Action item: An exact reprint of every record below is required, with the pictures left out.

┄┄┄┄┄┄

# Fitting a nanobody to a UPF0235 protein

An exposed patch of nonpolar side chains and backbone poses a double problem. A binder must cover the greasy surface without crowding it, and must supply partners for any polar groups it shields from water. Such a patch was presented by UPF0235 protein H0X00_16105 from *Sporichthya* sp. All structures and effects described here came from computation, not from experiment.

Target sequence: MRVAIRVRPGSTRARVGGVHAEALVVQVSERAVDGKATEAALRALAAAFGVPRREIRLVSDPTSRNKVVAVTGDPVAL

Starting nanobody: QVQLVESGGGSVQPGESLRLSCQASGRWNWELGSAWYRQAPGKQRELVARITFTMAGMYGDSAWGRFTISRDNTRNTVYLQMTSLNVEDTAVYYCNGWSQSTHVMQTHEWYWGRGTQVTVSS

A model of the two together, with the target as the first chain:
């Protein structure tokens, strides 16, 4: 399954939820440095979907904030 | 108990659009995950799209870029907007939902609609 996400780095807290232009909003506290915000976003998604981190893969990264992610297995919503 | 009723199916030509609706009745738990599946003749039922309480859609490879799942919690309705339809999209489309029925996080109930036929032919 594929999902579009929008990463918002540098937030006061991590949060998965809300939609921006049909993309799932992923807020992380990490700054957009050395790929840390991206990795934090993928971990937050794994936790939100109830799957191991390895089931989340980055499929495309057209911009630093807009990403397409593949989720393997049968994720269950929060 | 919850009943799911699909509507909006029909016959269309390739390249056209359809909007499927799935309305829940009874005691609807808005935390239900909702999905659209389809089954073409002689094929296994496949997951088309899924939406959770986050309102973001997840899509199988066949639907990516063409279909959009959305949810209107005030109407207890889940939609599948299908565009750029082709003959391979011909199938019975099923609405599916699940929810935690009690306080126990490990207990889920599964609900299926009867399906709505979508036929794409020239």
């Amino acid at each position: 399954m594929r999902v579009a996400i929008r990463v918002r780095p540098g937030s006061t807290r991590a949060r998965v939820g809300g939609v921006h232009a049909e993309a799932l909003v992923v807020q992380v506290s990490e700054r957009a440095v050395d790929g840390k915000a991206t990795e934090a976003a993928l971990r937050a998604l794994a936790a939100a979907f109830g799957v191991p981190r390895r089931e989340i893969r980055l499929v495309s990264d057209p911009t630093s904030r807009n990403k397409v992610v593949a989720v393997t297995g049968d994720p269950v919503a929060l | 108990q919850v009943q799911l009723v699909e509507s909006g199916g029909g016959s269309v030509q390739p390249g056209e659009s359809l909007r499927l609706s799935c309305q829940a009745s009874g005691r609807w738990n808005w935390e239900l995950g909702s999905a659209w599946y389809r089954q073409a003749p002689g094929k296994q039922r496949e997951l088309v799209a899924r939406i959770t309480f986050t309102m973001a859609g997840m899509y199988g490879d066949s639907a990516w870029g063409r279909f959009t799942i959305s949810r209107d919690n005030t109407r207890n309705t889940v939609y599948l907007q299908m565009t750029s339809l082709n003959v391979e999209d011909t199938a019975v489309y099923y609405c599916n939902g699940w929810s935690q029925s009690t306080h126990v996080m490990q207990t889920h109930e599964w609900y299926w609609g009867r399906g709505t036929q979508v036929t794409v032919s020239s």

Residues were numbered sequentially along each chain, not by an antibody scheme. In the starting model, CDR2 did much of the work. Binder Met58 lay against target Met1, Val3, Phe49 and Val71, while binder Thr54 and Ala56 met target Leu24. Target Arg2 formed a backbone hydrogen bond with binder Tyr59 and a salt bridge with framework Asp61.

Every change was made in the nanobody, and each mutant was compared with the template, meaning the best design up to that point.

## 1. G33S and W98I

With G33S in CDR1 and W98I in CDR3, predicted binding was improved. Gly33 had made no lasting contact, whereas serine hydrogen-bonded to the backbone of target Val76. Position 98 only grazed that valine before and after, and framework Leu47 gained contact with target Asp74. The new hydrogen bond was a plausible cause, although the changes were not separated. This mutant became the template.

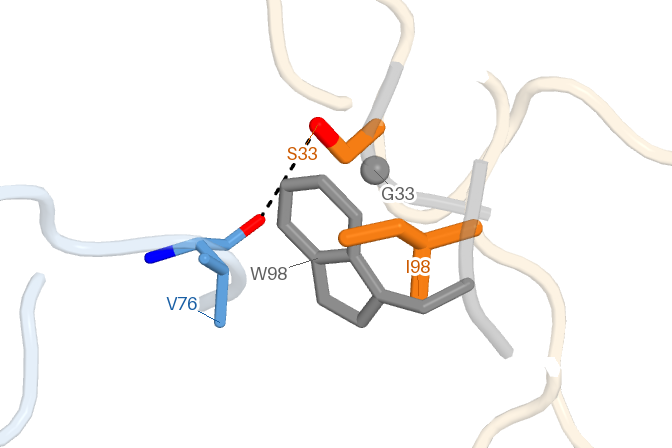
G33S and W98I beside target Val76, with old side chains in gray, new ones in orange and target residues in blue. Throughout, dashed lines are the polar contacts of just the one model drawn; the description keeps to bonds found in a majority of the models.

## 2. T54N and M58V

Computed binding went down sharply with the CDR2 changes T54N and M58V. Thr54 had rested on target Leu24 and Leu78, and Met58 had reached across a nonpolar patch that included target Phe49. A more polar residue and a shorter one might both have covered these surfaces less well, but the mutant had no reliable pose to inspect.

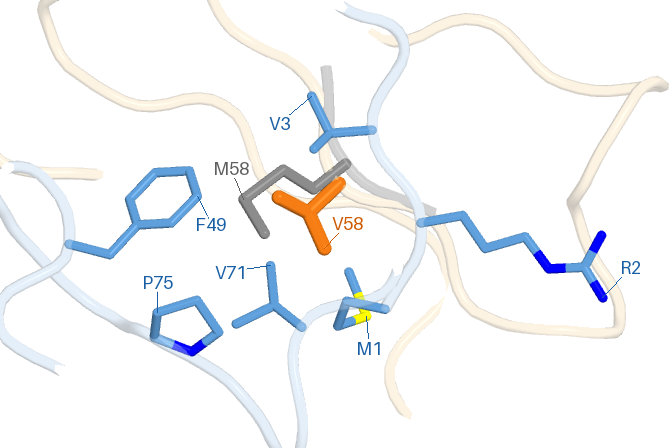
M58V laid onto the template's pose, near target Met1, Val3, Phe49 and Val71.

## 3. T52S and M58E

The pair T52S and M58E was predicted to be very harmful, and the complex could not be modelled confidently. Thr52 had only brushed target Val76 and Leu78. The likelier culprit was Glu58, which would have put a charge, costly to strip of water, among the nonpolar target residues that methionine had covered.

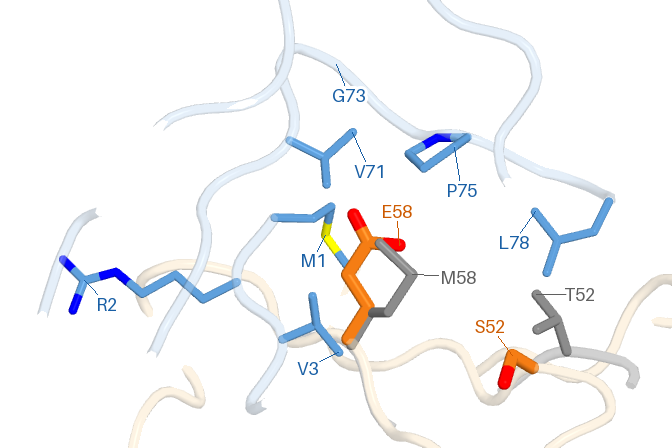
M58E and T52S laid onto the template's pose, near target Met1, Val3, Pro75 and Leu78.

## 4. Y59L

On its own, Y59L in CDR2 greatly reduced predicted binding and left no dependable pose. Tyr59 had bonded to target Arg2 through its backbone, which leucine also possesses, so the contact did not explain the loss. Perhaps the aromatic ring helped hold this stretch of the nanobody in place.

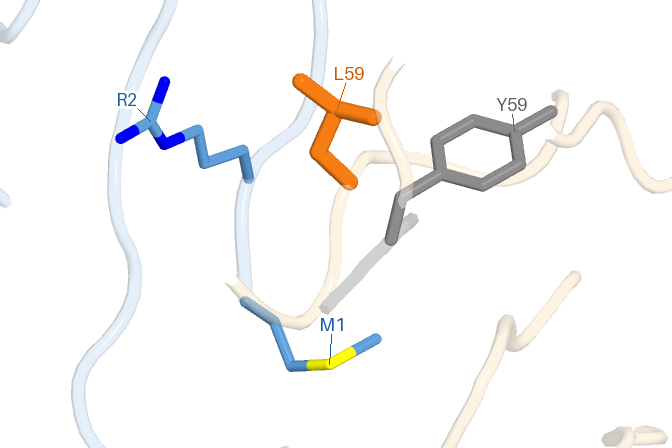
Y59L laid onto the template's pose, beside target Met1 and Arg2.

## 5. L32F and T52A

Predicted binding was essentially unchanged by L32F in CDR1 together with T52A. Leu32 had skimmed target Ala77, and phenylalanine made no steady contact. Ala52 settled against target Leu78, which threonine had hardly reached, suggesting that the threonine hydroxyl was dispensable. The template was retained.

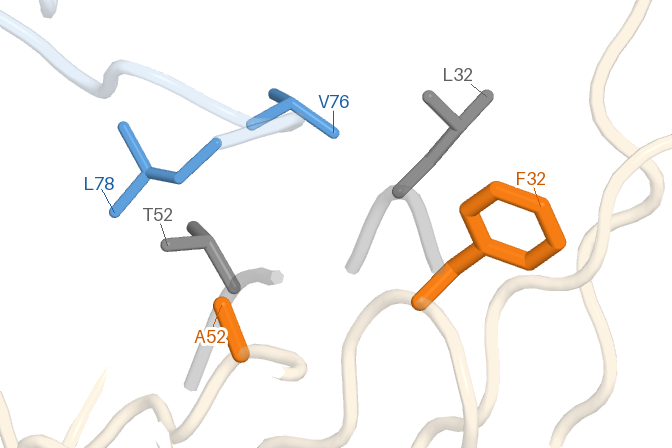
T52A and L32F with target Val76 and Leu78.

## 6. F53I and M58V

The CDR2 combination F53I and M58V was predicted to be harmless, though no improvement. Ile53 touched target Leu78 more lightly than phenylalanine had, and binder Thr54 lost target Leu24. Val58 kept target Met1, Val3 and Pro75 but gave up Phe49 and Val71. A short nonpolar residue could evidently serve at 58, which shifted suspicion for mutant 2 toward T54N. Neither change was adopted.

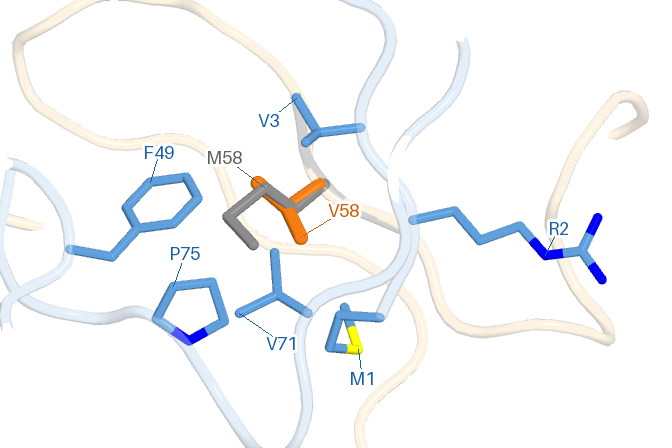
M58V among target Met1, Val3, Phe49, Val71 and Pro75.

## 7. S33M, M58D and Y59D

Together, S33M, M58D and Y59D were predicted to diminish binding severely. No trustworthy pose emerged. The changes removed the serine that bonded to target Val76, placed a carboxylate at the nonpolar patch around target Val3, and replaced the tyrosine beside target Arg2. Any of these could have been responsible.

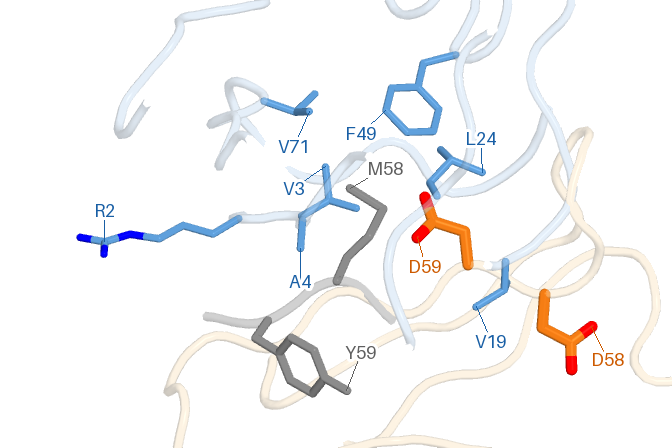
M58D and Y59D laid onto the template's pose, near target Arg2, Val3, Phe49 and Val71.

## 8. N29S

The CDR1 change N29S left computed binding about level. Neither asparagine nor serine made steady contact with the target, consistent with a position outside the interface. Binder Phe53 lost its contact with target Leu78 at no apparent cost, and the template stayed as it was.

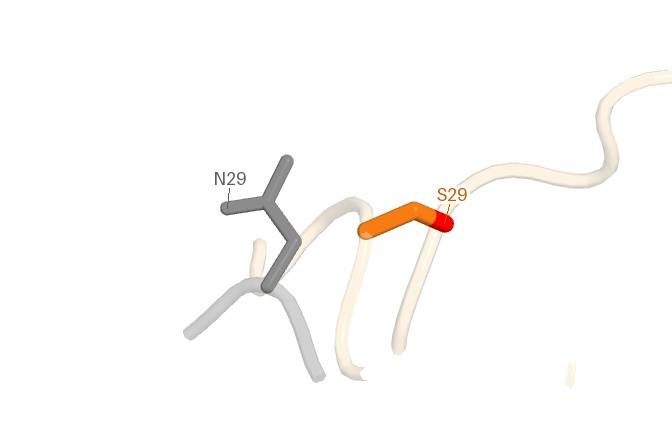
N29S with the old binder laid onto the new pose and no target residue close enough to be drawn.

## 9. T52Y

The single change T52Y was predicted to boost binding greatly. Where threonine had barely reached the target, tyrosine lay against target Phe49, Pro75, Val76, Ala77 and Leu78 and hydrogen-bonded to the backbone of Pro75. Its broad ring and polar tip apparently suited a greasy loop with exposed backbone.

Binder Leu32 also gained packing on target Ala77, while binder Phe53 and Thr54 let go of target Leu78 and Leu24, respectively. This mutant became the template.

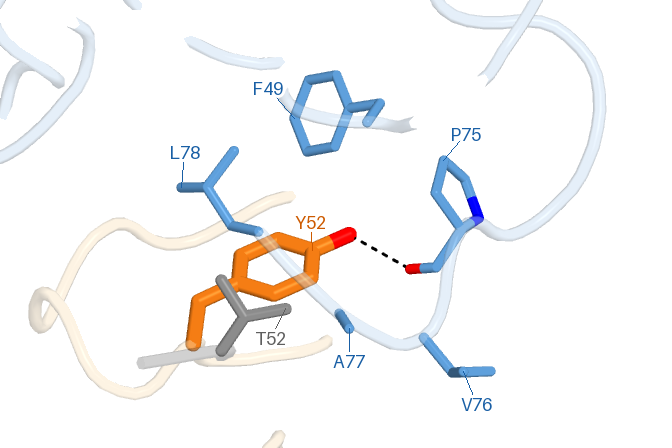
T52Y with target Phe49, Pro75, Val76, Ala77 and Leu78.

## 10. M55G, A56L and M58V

┄┄┄┄┄┄

Solution for this task:
# Fitting a nanobody to a UPF0235 protein

An exposed patch of nonpolar side chains and backbone poses a double problem. A binder must cover the greasy surface without crowding it, and must supply partners for any polar groups it shields from water. Such a patch was presented by UPF0235 protein H0X00_16105 from *Sporichthya* sp. All structures and effects described here came from computation, not from experiment.

Target sequence: MRVAIRVRPGSTRARVGGVHAEALVVQVSERAVDGKATEAALRALAAAFGVPRREIRLVSDPTSRNKVVAVTGDPVAL

Starting nanobody: QVQLVESGGGSVQPGESLRLSCQASGRWNWELGSAWYRQAPGKQRELVARITFTMAGMYGDSAWGRFTISRDNTRNTVYLQMTSLNVEDTAVYYCNGWSQSTHVMQTHEWYWGRGTQVTVSS

A model of the two together, with the target as the first chain:
């Protein structure tokens, strides 16, 4: 399954939820440095979907904030 | 108990659009995950799209870029907007939902609609 996400780095807290232009909003506290915000976003998604981190893969990264992610297995919503 | 009723199916030509609706009745738990599946003749039922309480859609490879799942919690309705339809999209489309029925996080109930036929032919 594929999902579009929008990463918002540098937030006061991590949060998965809300939609921006049909993309799932992923807020992380990490700054957009050395790929840390991206990795934090993928971990937050794994936790939100109830799957191991390895089931989340980055499929495309057209911009630093807009990403397409593949989720393997049968994720269950929060 | 919850009943799911699909509507909006029909016959269309390739390249056209359809909007499927799935309305829940009874005691609807808005935390239900909702999905659209389809089954073409002689094929296994496949997951088309899924939406959770986050309102973001997840899509199988066949639907990516063409279909959009959305949810209107005030109407207890889940939609599948299908565009750029082709003959391979011909199938019975099923609405599916699940929810935690009690306080126990490990207990889920599964609900299926009867399906709505979508036929794409020239």
């Amino acid at each position: 399954m594929r999902v579009a996400i929008r990463v918002r780095p540098g937030s006061t807290r991590a949060r998965v939820g809300g939609v921006h232009a049909e993309a799932l909003v992923v807020q992380v506290s990490e700054r957009a440095v050395d790929g840390k915000a991206t990795e934090a976003a993928l971990r937050a998604l794994a936790a939100a979907f109830g799957v191991p981190r390895r089931e989340i893969r980055l499929v495309s990264d057209p911009t630093s904030r807009n990403k397409v992610v593949a989720v393997t297995g049968d994720p269950v919503a929060l | 108990q919850v009943q799911l009723v699909e509507s909006g199916g029909g016959s269309v030509q390739p390249g056209e659009s359809l909007r499927l609706s799935c309305q829940a009745s009874g005691r609807w738990n808005w935390e239900l995950g909702s999905a659209w599946y389809r089954q073409a003749p002689g094929k296994q039922r496949e997951l088309v799209a899924r939406i959770t309480f986050t309102m973001a859609g997840m899509y199988g490879d066949s639907a990516w870029g063409r279909f959009t799942i959305s949810r209107d919690n005030t109407r207890n309705t889940v939609y599948l907007q299908m565009t750029s339809l082709n003959v391979e999209d011909t199938a019975v489309y099923y609405c599916n939902g699940w929810s935690q029925s009690t306080h126990v996080m490990q207990t889920h109930e599964w609900y299926w609609g009867r399906g709505t036929q979508v036929t794409v032919s020239s």

Residues were numbered sequentially along each chain, not by an antibody scheme. In the starting model, CDR2 did much of the work. Binder Met58 lay against target Met1, Val3, Phe49 and Val71, while binder Thr54 and Ala56 met target Leu24. Target Arg2 formed a backbone hydrogen bond with binder Tyr59 and a salt bridge with framework Asp61.

Every change was made in the nanobody, and each mutant was compared with the template, meaning the best design up to that point.

## 1. G33S and W98I

With G33S in CDR1 and W98I in CDR3, predicted binding was improved. Gly33 had made no lasting contact, whereas serine hydrogen-bonded to the backbone of target Val76. Position 98 only grazed that valine before and after, and framework Leu47 gained contact with target Asp74. The new hydrogen bond was a plausible cause, although the changes were not separated. This mutant became the template.

G33S and W98I beside target Val76, with old side chains in gray, new ones in orange and target residues in blue. Throughout, dashed lines are the polar contacts of just the one model drawn; the description keeps to bonds found in a majority of the models.

## 2. T54N and M58V

Computed binding went down sharply with the CDR2 changes T54N and M58V. Thr54 had rested on target Leu24 and Leu78, and Met58 had reached across a nonpolar patch that included target Phe49. A more polar residue and a shorter one might both have covered these surfaces less well, but the mutant had no reliable pose to inspect.

M58V laid onto the template's pose, near target Met1, Val3, Phe49 and Val71.

## 3. T52S and M58E

The pair T52S and M58E was predicted to be very harmful, and the complex could not be modelled confidently. Thr52 had only brushed target Val76 and Leu78. The likelier culprit was Glu58, which would have put a charge, costly to strip of water, among the nonpolar target residues that methionine had covered.

M58E and T52S laid onto the template's pose, near target Met1, Val3, Pro75 and Leu78.

## 4. Y59L

On its own, Y59L in CDR2 greatly reduced predicted binding and left no dependable pose. Tyr59 had bonded to target Arg2 through its backbone, which leucine also possesses, so the contact did not explain the loss. Perhaps the aromatic ring helped hold this stretch of the nanobody in place.

Y59L laid onto the template's pose, beside target Met1 and Arg2.

## 5. L32F and T52A

Predicted binding was essentially unchanged by L32F in CDR1 together with T52A. Leu32 had skimmed target Ala77, and phenylalanine made no steady contact. Ala52 settled against target Leu78, which threonine had hardly reached, suggesting that the threonine hydroxyl was dispensable. The template was retained.

T52A and L32F with target Val76 and Leu78.

## 6. F53I and M58V

The CDR2 combination F53I and M58V was predicted to be harmless, though no improvement. Ile53 touched target Leu78 more lightly than phenylalanine had, and binder Thr54 lost target Leu24. Val58 kept target Met1, Val3 and Pro75 but gave up Phe49 and Val71. A short nonpolar residue could evidently serve at 58, which shifted suspicion for mutant 2 toward T54N. Neither change was adopted.

M58V among target Met1, Val3, Phe49, Val71 and Pro75.

## 7. S33M, M58D and Y59D

Together, S33M, M58D and Y59D were predicted to diminish binding severely. No trustworthy pose emerged. The changes removed the serine that bonded to target Val76, placed a carboxylate at the nonpolar patch around target Val3, and replaced the tyrosine beside target Arg2. Any of these could have been responsible.

M58D and Y59D laid onto the template's pose, near target Arg2, Val3, Phe49 and Val71.

## 8. N29S

The CDR1 change N29S left computed binding about level. Neither asparagine nor serine made steady contact with the target, consistent with a position outside the interface. Binder Phe53 lost its contact with target Leu78 at no apparent cost, and the template stayed as it was.

N29S with the old binder laid onto the new pose and no target residue close enough to be drawn.

## 9. T52Y

The single change T52Y was predicted to boost binding greatly. Where threonine had barely reached the target, tyrosine lay against target Phe49, Pro75, Val76, Ala77 and Leu78 and hydrogen-bonded to the backbone of Pro75. Its broad ring and polar tip apparently suited a greasy loop with exposed backbone.

Binder Leu32 also gained packing on target Ala77, while binder Phe53 and Thr54 let go of target Leu78 and Leu24, respectively. This mutant became the template.

T52Y with target Phe49, Pro75, Val76, Ala77 and Leu78.

## 10. M55G, A56L and M58V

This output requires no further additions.